Loan Pricing Corp. and Thomson Financial Securities Data, the top two collectors of syndicated lending data, release rankings at the end of every quarter, and each time its the same story: The numbers dont jibe.
The discrepancies sometimes so great that some rankings are reversed tempt bankers to pick the charts that would most impress potential clients. So when bankers are asked which data they prefer, the answer is no surprise: They like the numbers that make them look the best.
In theory, at yearend both charts should be equal, but banks use the tables to sell themselves throughout the year. During the first quarter the top five banks held the same rank on both tables, but the numbers used to calculate those rankings were wildly different.

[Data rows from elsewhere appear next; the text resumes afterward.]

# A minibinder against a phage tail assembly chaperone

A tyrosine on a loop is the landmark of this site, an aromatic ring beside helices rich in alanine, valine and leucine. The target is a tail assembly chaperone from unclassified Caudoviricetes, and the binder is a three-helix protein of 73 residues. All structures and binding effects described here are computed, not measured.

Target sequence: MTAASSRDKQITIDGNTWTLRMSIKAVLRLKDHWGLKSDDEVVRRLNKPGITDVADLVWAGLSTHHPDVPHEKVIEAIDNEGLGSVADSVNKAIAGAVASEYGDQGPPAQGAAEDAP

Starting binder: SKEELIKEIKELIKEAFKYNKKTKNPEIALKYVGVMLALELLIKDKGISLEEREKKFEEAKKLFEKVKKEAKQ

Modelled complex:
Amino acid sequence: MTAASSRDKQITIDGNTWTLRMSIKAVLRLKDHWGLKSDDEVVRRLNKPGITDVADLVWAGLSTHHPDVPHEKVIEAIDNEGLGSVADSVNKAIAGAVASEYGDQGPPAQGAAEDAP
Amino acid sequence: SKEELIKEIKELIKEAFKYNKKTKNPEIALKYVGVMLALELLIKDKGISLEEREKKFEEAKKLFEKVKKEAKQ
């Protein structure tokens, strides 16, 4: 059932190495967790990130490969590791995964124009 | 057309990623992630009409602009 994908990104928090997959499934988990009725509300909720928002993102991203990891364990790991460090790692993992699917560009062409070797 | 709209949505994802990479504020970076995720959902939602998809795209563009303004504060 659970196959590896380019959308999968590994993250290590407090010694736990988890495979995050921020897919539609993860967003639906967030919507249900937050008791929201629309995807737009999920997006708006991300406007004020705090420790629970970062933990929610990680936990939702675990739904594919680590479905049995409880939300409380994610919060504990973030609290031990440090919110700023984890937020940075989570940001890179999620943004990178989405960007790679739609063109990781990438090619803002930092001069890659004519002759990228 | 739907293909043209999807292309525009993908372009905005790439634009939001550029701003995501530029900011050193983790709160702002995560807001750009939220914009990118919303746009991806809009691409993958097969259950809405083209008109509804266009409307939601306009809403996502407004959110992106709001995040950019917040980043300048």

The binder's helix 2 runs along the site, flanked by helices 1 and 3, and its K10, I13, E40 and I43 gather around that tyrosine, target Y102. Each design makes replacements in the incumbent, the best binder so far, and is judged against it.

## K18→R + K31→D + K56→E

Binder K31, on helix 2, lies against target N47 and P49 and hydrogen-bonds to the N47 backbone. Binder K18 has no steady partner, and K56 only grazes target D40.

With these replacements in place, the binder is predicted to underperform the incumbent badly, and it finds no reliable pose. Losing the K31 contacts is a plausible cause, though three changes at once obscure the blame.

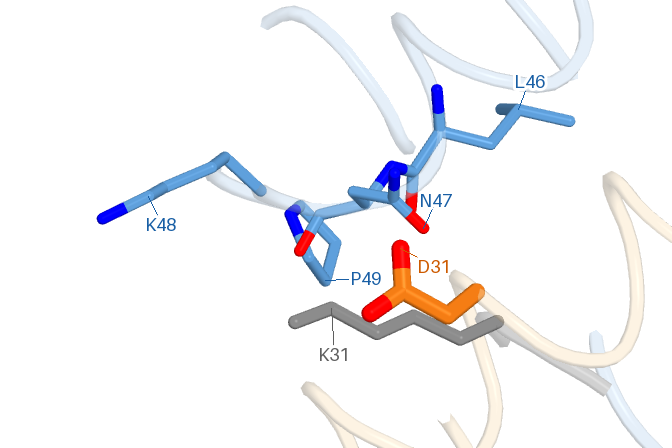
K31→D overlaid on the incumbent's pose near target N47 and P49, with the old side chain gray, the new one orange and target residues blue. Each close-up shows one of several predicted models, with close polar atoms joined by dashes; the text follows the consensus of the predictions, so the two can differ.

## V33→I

A recent loan for Triad Hospitals Inc. is a case in point. The company received a $1.6 billion loan that was syndicated during the first quarter. Merrill Lynch & Co. and Bank of America Corp. were the joint book runners on the syndication, and J.P. Morgan Chase & Co. and Citigroup Inc.s Salomon Smith Barney were the documentation agents, according to Thomson Financial Securities Data. (Thomson Financial, a unit of Thomson Corp., also publishes American Banker.)
Loan Pricing Corp. counted the deal in its first-quarter loan syndication rankings, but Thomson Financial did not. That is because while the loan was fully syndicated, the deal did not technically close by the end of the quarter. Thomson has since added the tally to its second-quarter league table data, said Michelle McGuire, a research analyst at Thomson.
Most bankers deny that they use the tables as a measure of success, but the competition is undeniably fierce. The bankers play games by holding back deals so other banks wont know how many deals theyve done during the quarter, Ms. McGuire said.
The data companies use different criteria to tabulate the league tables, and there is no clear consensus on their accuracy. Rather, bankers say the companies measure different things.
Loan Pricing Corp. says it tries to measure activity in the market and counts deals that have been syndicated through the co-agent level but that have not necessarily closed. Thompson Financial, meanwhile, says it counts deals at the lead arranger level, but it only counts deals that have officially closed during a given quarter.
Meredith Coffey, a senior vice president at Loan Pricing Corp., describes its data as representative of when the activity takes place. And the company makes a concerted effort to get a good picture of the market, she said. Its a matter of really going after the banks, and if banks do not respond, we e-mail them, call them. Loans are our business; we have to really go after them.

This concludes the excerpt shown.